Bats Global Markets, Inc., Nasdaq, and NYSE Group announced they will submit a series of related rule changes to the SEC as part of a larger effort to revise the National Market System Plan to better handle periods of market volatility. Several highly publicized “flash” crashes during the past few years underscore the need for limit up/limit down (LULD) requirements and for additional fine-tuning of these rules regarding the resumption of trading after halts.
Market solution. The exchanges’ proposals seek to: (1) avoid periods where LULD bands are absent; (2) create markets with fewer trading pauses; (3) establish a standardized mode of re-opening after a pause; and (4) obviate the need for the clearly erroneous execution rules, at least while LULD bands are in effect. The exchanges also plan systemic changes to reduce halts and price distortions that can result from “leaky” LULD bands.

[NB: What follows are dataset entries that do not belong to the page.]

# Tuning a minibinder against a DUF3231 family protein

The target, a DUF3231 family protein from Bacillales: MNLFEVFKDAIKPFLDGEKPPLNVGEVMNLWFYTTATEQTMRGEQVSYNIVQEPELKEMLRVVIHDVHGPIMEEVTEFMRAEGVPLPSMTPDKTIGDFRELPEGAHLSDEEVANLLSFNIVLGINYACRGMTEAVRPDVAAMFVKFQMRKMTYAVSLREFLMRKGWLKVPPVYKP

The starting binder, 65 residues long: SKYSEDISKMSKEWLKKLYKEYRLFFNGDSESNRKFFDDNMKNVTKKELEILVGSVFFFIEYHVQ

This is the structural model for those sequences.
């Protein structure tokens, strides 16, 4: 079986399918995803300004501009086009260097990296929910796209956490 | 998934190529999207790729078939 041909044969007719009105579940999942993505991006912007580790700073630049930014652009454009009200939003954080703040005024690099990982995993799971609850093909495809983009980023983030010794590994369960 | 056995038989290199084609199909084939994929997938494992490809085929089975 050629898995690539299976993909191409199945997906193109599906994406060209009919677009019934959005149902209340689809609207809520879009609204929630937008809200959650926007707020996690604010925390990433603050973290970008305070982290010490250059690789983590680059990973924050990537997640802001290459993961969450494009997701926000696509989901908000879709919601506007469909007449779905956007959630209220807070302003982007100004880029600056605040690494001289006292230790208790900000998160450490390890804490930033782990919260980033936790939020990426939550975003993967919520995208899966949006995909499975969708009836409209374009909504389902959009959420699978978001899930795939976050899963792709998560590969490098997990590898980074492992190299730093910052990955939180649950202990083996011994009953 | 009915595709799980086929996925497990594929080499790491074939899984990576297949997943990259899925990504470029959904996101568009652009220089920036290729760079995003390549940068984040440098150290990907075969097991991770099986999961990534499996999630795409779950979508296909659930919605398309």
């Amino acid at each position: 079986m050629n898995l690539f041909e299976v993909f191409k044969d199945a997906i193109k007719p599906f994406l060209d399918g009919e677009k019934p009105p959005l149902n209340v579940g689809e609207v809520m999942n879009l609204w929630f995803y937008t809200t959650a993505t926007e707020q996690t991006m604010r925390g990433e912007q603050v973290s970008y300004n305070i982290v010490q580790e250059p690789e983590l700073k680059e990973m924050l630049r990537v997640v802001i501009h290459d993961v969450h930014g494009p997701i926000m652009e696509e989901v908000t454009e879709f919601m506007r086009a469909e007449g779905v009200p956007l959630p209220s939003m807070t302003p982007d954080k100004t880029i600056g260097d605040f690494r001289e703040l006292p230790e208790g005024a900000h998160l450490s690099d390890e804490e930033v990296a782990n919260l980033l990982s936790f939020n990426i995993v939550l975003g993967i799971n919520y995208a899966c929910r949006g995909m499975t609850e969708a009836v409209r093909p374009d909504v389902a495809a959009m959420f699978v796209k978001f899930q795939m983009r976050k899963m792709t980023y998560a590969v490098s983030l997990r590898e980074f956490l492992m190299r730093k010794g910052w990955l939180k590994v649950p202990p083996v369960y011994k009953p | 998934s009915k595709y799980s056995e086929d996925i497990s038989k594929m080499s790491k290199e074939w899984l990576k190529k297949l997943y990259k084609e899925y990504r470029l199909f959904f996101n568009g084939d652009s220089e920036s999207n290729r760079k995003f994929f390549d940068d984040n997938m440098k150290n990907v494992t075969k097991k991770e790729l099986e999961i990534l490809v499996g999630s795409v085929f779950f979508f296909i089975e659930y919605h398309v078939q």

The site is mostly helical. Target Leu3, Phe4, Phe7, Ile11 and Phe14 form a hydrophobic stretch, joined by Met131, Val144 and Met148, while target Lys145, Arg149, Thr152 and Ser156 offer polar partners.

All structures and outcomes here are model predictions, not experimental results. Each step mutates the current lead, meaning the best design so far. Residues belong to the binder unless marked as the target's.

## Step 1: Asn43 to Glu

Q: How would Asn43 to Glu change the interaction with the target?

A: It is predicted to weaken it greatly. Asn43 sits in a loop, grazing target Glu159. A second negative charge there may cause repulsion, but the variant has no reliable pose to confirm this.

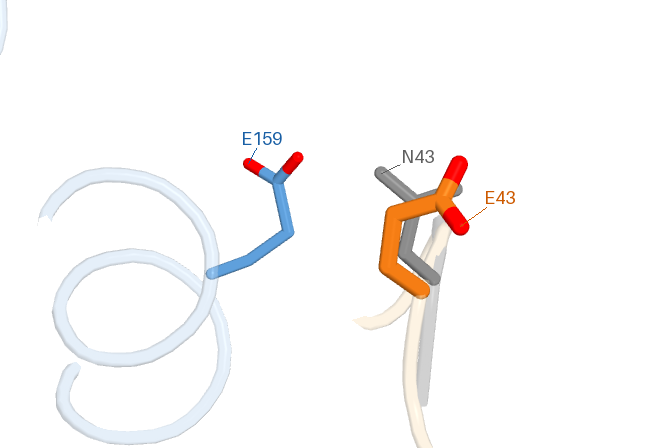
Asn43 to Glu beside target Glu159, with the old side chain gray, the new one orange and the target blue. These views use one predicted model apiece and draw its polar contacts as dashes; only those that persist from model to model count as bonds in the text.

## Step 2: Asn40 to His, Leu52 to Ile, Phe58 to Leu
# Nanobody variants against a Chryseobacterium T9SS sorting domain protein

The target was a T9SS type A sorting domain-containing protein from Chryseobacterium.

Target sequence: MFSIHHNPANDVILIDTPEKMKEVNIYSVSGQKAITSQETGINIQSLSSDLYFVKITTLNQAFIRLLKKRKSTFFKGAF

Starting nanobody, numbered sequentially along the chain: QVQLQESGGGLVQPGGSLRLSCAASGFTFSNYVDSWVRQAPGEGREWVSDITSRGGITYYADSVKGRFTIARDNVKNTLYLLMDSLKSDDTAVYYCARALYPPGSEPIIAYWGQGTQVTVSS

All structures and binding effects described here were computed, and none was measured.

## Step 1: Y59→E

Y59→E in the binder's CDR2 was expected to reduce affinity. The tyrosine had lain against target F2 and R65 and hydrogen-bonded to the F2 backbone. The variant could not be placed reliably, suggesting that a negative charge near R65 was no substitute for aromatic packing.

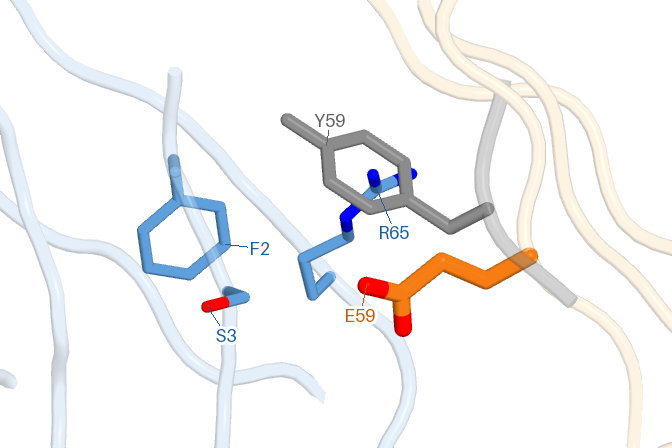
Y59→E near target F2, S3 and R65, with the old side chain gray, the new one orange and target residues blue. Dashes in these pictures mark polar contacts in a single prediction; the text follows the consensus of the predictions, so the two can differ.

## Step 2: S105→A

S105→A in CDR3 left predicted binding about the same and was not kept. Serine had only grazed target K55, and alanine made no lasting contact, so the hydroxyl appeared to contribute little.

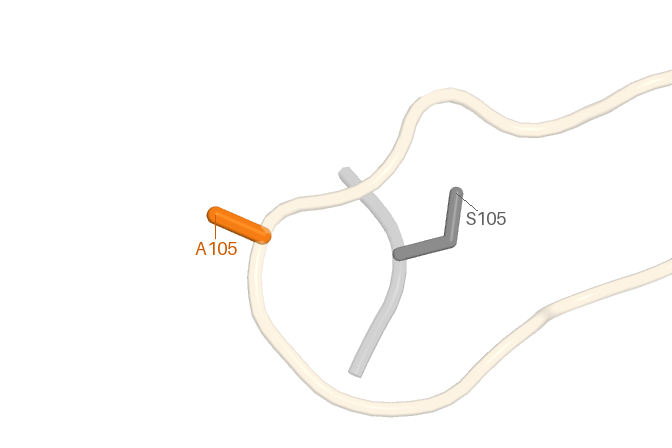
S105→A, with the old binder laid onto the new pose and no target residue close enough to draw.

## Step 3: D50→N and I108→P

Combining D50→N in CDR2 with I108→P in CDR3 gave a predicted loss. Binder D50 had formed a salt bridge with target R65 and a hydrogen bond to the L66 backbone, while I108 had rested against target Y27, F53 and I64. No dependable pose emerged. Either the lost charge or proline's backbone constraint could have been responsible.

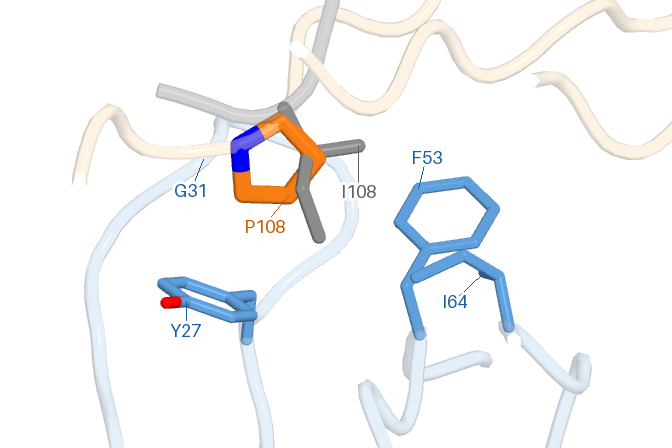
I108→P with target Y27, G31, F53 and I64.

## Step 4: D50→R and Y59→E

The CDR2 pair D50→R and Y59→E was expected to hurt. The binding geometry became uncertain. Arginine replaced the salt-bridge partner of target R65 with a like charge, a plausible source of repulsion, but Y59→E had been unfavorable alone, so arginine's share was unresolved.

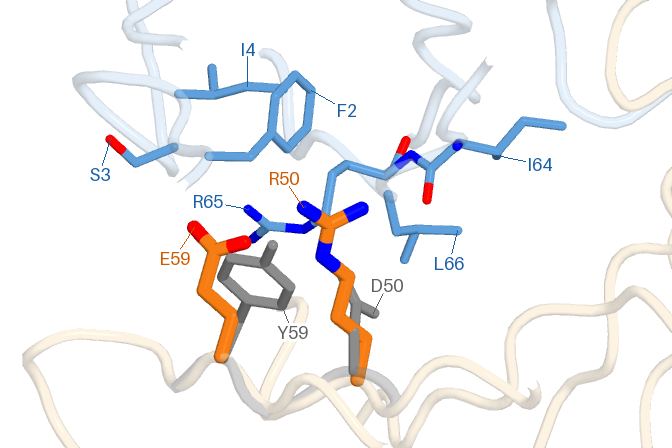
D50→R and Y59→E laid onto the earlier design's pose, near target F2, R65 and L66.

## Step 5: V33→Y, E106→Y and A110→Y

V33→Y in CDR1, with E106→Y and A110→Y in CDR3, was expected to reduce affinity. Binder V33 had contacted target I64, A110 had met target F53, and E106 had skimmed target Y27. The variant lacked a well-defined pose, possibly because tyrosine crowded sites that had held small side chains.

EMSAC sees promise, pitfalls. SEC Chair Mary Jo White, in opening remarks to the August meeting of the Equity Market Structure Advisory Committee (EMSAC), said she was pleased the committee would address industry harmonization efforts along with defects in the current LULD reopening auction process.
The EMSAC’s Market Quality Subcommittee’s recommendation noted that although LULD bands’ primary function is sound, the re-opening process is flawed. While the subcommittee acknowledged, and praised, industry efforts to improve the LULD mechanism, members expressed some doubt as to whether these changes alone will fix the re-opening auction process.
Previously, Commission staff issued a study regarding trading pauses for the SEC’s Division of Economic and Risk Analysis. Staff from the Division of Trading and Markets also published a research note that includes an extensive discussion of LULD halts.